Make an exact copy of the lines starting at the top of the listing below and ending at the line that contains "The target was", inclusive.

BEGIN

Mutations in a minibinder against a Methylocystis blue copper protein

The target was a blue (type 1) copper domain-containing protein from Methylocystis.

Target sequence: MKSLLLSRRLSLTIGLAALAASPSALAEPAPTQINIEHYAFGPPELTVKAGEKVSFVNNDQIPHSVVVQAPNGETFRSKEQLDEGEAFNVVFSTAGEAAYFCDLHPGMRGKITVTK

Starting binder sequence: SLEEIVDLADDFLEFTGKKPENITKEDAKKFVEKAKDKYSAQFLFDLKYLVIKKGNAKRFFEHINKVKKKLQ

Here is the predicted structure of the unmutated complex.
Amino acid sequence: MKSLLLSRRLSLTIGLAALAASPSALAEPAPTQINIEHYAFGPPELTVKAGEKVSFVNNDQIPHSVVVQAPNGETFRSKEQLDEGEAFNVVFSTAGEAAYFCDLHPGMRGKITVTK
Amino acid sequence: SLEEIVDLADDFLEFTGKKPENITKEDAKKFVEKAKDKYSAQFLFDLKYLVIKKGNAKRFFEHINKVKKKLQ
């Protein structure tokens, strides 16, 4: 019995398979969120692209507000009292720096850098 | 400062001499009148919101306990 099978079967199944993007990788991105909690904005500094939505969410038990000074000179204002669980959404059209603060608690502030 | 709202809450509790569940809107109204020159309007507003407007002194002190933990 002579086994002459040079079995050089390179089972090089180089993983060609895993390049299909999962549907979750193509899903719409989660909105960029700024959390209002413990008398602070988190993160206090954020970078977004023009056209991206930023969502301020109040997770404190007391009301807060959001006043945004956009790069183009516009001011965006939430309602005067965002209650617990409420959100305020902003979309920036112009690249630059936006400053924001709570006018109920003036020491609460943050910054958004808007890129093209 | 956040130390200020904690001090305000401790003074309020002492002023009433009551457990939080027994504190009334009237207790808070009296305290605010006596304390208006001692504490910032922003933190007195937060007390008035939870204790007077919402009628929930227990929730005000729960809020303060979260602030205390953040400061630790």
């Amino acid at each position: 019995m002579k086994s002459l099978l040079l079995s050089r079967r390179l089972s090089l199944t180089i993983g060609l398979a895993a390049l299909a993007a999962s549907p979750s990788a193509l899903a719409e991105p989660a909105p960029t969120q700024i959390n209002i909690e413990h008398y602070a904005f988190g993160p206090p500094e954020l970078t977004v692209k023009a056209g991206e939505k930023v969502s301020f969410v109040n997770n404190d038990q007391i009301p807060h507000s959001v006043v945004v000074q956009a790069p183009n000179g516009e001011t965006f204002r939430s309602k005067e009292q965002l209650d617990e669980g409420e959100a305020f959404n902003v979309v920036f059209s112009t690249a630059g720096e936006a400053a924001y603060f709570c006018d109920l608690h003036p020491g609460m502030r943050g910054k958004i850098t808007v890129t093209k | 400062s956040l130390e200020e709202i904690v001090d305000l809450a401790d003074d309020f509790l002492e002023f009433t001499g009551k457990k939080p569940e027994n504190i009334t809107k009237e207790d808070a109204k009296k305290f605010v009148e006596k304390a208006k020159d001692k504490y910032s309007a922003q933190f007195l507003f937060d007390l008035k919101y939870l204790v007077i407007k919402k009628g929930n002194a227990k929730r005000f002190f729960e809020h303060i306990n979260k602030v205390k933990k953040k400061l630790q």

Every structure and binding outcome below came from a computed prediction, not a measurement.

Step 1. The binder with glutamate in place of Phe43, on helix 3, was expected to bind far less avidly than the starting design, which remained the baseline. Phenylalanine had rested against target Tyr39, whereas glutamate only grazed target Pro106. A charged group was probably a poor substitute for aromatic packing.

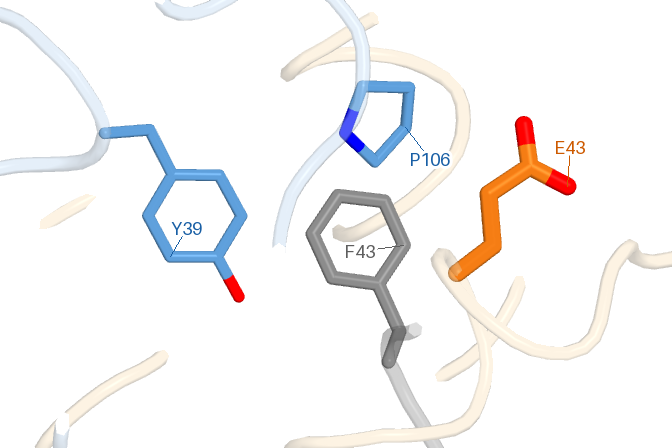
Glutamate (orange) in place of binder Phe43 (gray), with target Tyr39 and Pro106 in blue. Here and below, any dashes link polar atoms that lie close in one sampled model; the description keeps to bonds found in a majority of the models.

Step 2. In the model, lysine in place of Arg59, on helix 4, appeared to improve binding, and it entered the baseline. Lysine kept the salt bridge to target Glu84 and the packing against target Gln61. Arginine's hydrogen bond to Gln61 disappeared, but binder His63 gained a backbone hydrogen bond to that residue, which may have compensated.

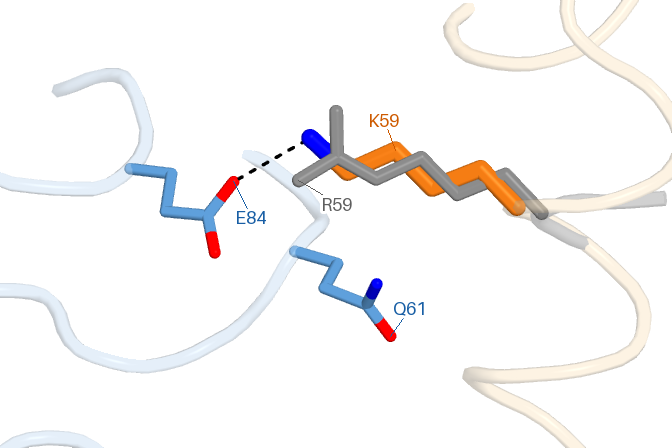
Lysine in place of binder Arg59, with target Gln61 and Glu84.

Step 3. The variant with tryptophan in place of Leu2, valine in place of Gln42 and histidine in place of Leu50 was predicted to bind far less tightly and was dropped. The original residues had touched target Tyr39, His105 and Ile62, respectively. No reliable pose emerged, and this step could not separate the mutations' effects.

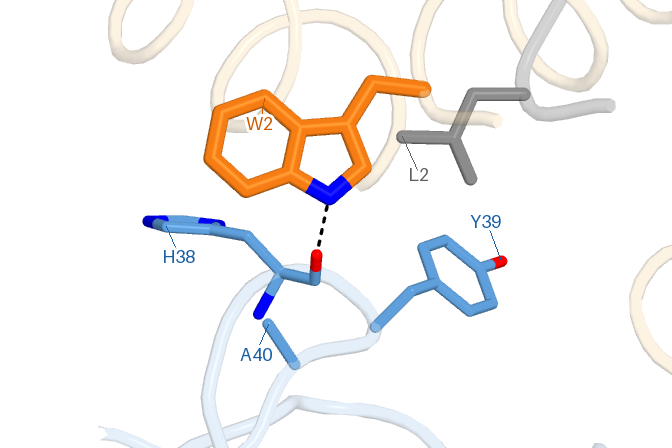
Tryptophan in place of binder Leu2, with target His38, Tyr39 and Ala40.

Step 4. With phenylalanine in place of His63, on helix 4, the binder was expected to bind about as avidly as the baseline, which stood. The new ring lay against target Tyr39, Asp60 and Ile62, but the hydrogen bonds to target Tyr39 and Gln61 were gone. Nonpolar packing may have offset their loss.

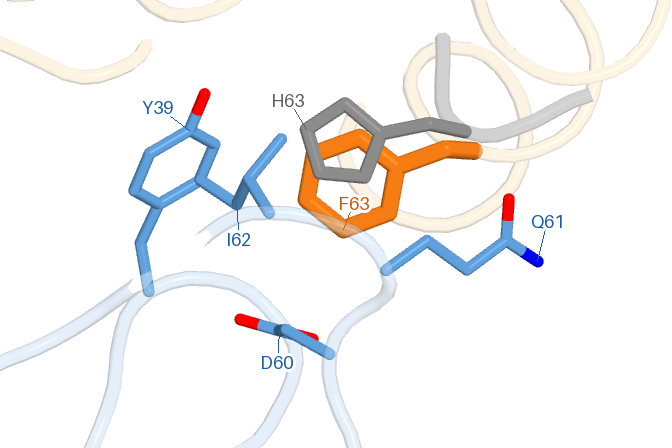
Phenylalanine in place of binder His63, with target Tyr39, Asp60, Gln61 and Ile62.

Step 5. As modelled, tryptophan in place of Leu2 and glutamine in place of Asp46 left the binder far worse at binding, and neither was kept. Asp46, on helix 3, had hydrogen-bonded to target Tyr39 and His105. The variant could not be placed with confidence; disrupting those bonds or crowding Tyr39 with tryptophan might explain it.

END

## Response to the exercise
Mutations in a minibinder against a Methylocystis blue copper protein

The target was a blue (type 1) copper domain-containing protein from Methylocystis.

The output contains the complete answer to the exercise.